= Association of Colleges and Secondary Schools for Negroes =

Defunct accreditation association

The Association of Colleges and Secondary Schools for Negroes (ACSSN) was an organization for colleges and schools in the United States serving African American students. It was established in 1934 in Atlanta, Georgia and worked to improve schools for African Americans in Southern states. The region's Southern Association of Colleges and Schools (SACS) accrediting body barred schools for African Americans. ACSSN was preceded by the Association of Colleges for Negro Youth. It sponsored the Secondary School Study that was funded by the General Education Board.

==History==
ACNY was founded at Knoxville College in 1913. In 1916 the fourth annual meeting was held at Knoxville College. Edwin Chalmers Silsby was the group's president. Physical education, measures to control drinking smoking, and card playing, and religious education were among the subjects addressed. Compulsory attendance at special religious events was supported. Textbook recommendations were made and a committee on membership and accreditation established. The eighth annual meeting in 1921 was held at Fisk University in Nashville, Tennessee. In February 1926 it held a meeting at Bishop College and Wiley University in Marshall, Texas.

The Southern Association of Colleges and Schools established a committee to inspect "Negro" schools in 1930. It published a list of approved schools for "Negro Youth" in 1934. In 1934 ACNY was reorganized and renamed.

The group arranged the Secondary School Study for Negroes was conducted was conducted from 1940 to 1947 at sixteen high schools in 11 states.

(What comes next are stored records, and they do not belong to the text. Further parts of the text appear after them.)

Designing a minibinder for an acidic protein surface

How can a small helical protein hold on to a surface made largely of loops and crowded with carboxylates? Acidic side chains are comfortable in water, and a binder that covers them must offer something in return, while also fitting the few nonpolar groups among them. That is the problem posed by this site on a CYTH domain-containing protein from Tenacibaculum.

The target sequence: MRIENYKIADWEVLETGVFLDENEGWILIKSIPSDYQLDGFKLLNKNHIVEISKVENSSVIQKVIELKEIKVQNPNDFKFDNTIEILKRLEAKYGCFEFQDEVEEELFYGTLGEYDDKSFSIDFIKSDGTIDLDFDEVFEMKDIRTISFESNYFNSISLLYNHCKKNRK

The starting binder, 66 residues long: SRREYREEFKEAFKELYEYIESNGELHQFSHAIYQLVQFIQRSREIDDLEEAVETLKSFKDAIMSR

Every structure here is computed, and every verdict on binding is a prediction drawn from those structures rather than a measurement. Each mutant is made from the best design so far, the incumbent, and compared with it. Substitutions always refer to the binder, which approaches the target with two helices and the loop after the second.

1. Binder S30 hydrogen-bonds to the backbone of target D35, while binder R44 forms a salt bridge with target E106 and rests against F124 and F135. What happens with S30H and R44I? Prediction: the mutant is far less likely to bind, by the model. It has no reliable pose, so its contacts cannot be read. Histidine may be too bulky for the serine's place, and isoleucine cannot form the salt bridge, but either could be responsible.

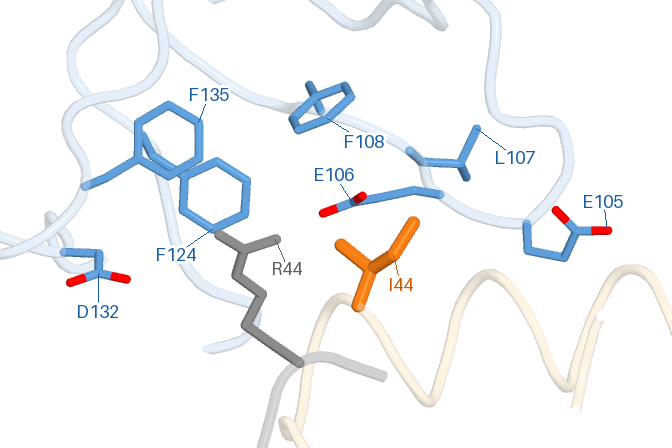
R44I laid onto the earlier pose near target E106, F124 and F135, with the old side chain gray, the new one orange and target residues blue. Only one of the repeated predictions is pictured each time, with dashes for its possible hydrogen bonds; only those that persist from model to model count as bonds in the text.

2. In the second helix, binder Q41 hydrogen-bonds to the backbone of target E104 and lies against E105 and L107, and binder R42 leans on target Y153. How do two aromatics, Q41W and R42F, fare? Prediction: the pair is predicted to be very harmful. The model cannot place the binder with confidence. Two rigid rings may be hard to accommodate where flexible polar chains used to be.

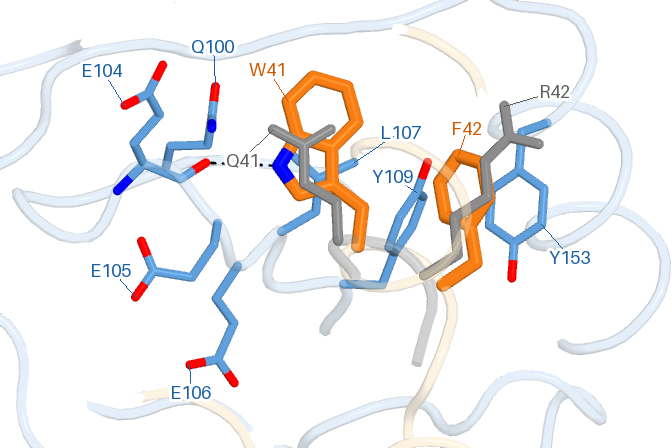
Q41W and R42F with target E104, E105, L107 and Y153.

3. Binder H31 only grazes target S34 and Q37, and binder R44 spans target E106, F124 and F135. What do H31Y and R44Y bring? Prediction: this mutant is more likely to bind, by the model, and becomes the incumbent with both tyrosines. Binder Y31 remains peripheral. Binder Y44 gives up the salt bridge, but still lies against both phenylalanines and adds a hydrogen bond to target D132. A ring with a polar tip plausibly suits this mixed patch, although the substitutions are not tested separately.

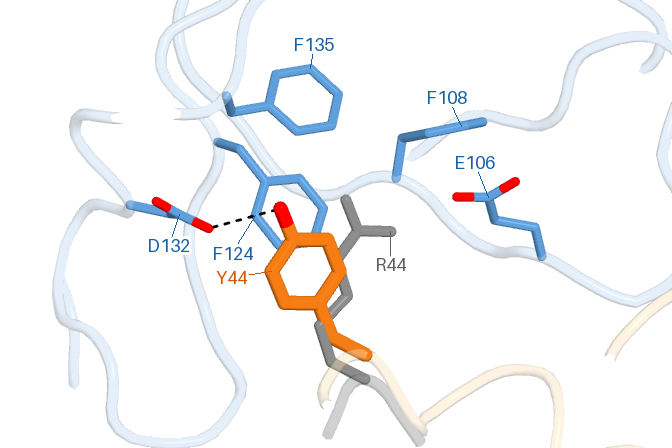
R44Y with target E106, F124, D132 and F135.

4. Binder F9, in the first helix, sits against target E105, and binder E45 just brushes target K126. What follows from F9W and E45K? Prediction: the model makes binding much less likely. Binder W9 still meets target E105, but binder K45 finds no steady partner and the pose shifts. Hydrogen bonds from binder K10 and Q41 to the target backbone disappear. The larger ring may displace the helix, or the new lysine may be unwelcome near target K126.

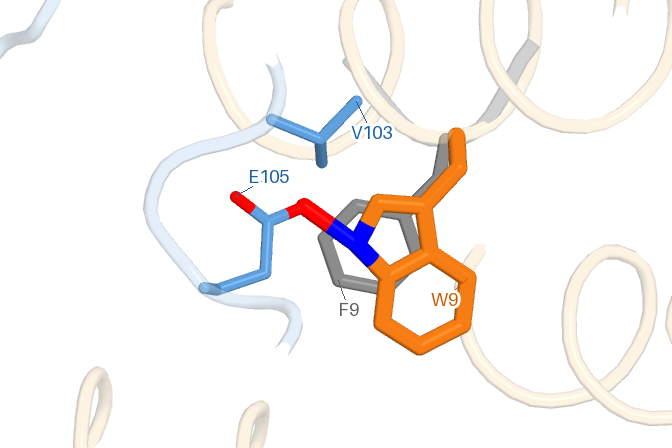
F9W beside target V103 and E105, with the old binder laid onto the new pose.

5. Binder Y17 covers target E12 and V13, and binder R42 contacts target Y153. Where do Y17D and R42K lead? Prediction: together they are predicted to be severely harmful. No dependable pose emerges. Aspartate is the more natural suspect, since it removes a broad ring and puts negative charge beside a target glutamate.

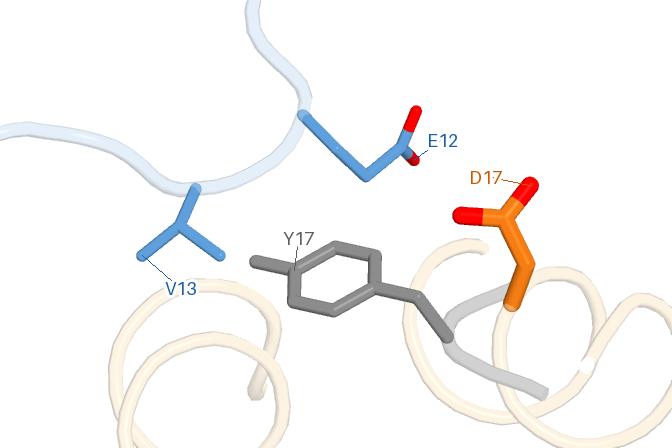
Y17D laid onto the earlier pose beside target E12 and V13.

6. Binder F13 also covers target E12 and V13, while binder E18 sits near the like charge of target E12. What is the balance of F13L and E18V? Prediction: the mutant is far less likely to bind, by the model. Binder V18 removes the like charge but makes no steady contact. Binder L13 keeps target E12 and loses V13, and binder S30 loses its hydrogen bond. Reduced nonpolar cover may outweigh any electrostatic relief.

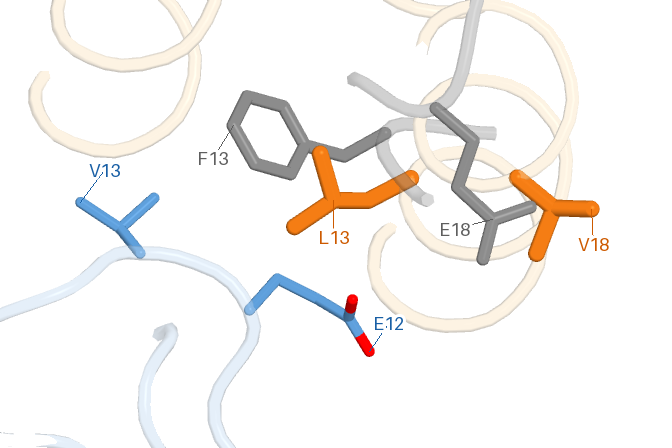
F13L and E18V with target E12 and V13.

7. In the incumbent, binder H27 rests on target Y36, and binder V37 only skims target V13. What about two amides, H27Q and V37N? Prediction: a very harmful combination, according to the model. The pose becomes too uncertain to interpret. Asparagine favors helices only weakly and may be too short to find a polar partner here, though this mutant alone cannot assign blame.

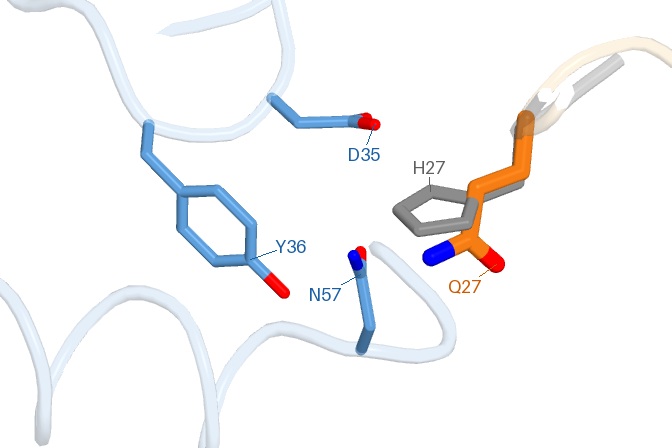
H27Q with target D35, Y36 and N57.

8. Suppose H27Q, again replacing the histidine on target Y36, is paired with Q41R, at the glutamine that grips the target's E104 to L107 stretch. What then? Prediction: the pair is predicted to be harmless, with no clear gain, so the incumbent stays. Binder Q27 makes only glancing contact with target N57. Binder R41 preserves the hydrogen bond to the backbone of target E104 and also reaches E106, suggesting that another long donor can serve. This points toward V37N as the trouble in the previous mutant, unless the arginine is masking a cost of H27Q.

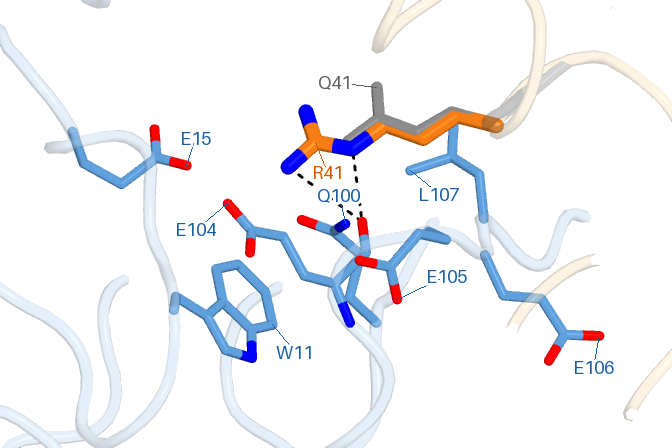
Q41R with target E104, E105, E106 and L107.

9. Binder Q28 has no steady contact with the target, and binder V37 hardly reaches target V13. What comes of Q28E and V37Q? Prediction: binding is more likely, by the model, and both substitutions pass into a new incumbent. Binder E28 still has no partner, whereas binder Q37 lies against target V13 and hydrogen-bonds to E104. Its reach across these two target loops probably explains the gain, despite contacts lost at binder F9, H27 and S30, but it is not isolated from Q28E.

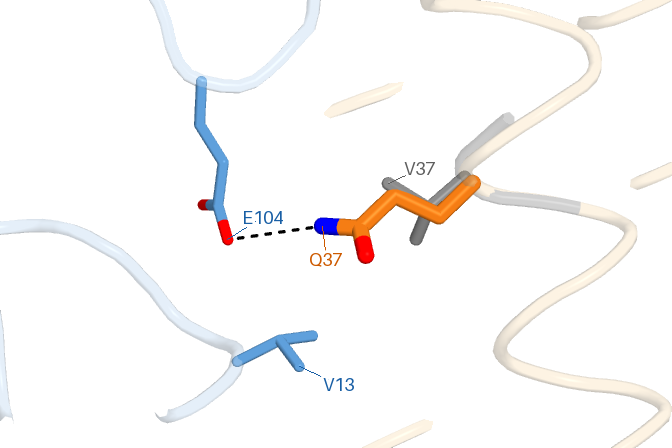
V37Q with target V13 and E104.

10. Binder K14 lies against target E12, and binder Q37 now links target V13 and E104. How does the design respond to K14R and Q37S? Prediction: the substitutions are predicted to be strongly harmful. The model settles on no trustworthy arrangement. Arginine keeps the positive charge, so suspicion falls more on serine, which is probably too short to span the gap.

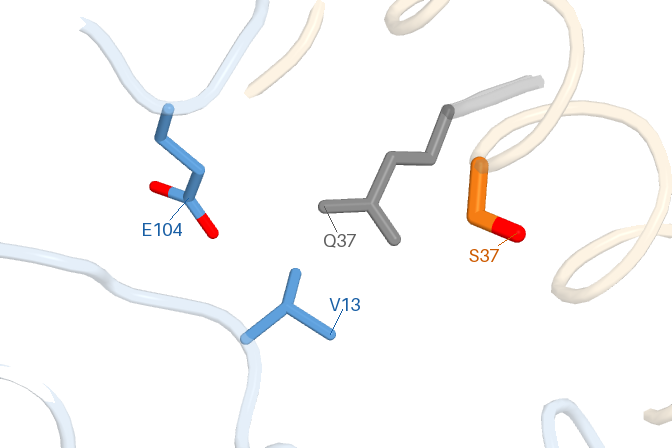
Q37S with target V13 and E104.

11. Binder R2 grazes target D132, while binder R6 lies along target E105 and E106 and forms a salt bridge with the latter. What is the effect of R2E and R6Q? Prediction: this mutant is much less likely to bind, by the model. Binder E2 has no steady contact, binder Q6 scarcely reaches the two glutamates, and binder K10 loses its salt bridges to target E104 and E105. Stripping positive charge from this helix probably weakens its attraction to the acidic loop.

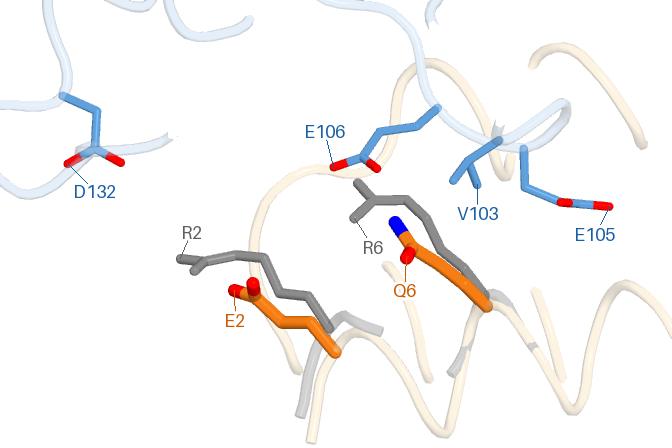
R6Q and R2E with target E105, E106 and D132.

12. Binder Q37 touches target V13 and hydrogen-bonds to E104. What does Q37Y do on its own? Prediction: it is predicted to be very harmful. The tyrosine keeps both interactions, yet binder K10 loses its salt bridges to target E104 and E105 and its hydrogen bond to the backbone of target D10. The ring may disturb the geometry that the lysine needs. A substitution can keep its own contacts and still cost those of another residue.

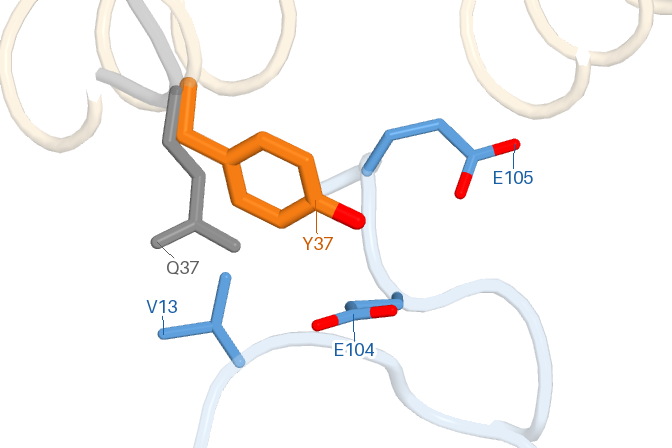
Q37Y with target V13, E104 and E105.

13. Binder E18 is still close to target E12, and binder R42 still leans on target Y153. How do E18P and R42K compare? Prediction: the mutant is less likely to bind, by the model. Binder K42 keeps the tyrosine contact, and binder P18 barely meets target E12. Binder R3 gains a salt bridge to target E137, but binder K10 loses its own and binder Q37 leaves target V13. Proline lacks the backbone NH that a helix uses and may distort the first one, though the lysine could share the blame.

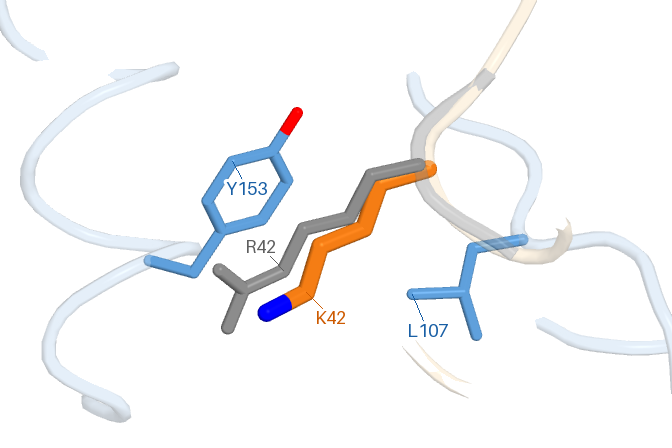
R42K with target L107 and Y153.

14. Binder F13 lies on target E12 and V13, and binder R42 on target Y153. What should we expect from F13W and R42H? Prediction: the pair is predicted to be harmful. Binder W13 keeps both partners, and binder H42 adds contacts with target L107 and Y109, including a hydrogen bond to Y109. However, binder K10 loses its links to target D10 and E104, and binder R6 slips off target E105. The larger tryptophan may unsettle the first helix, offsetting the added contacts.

In 1948 ACSSN established a committee pursuing membership on the Southern Association of Colleges and Schools. In 1957 schools for African Americans began to be accepted. After passage of the Civil Rights Act of 1964 and school integration and integration of the accrediting body for schools in the South it disbanded.

Bias in accreditation decisions regarding HBCUs by the integrated organization and negative funding implications have been reported.

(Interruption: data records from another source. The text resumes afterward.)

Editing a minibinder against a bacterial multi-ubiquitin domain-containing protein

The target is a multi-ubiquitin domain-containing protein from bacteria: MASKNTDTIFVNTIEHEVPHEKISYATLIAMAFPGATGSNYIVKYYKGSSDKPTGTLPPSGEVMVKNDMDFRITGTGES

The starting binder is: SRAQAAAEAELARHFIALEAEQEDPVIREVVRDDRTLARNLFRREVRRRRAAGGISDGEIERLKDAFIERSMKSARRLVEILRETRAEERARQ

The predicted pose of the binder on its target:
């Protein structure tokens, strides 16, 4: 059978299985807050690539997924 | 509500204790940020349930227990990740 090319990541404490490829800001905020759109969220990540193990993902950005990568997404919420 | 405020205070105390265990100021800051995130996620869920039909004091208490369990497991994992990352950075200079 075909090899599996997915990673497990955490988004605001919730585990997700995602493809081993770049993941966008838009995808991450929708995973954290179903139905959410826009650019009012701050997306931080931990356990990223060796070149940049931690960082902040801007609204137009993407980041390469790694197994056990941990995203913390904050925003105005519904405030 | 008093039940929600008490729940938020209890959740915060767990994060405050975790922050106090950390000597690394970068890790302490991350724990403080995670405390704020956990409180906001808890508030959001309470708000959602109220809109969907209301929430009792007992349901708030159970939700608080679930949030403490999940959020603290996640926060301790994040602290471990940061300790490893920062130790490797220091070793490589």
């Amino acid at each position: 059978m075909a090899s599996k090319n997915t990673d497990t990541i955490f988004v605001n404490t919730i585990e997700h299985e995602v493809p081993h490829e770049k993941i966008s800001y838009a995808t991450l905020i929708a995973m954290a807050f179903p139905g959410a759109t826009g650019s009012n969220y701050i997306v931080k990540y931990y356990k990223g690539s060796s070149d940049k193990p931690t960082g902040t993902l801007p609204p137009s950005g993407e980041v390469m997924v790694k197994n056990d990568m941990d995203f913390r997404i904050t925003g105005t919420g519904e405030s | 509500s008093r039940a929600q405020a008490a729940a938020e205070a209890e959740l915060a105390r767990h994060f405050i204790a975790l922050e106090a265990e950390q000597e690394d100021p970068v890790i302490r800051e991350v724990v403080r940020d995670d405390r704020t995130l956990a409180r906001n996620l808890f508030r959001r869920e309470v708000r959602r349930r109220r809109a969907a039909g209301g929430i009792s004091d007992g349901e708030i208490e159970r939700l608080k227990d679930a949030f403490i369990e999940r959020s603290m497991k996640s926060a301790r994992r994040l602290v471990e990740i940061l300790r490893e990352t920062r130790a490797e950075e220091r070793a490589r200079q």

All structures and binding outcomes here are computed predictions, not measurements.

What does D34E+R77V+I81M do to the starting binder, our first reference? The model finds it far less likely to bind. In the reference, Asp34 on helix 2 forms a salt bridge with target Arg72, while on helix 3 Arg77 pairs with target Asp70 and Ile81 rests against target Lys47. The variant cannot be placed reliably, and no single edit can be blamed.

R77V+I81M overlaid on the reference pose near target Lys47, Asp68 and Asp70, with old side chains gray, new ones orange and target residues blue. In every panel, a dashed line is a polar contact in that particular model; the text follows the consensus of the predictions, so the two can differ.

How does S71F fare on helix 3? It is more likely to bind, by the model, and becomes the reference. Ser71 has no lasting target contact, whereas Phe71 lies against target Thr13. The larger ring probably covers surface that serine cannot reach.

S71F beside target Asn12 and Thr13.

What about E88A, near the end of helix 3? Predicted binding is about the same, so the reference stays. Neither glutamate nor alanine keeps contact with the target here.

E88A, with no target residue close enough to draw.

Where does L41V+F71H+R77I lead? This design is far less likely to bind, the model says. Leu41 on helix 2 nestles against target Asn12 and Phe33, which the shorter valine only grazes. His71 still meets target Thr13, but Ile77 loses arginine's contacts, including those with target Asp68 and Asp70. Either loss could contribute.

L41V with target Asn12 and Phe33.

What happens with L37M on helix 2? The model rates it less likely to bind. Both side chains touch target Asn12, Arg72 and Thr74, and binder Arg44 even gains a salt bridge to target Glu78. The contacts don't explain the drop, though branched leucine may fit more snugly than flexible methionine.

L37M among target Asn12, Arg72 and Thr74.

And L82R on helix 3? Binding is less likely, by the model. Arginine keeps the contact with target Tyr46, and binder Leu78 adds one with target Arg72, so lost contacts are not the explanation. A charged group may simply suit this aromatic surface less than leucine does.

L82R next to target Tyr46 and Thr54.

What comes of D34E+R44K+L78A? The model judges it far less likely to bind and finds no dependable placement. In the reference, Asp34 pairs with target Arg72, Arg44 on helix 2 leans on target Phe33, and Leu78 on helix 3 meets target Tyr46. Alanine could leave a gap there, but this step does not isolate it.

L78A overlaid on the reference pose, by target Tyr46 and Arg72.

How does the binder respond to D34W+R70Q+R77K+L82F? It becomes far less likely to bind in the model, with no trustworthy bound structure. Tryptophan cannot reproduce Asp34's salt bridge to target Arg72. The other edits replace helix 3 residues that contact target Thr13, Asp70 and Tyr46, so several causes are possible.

Leland Stanford Cozart, president emeritus of Barber-Scotia College, wrote A History Of The Association Of Colleges And Secondary Schools 1934-1965. It was published in 1967. Rufus E. Clement wrote the Foreword.

==Membership==
Delegates at the 1916 annual conference came from Atlanta University, Howard University, Knoxville College, Morehouse College, Shaw University, Talladega College, Virginia Union University, Wilberforce University, Virginia Union University, and Fisk University.

Member schools included William Grant High School.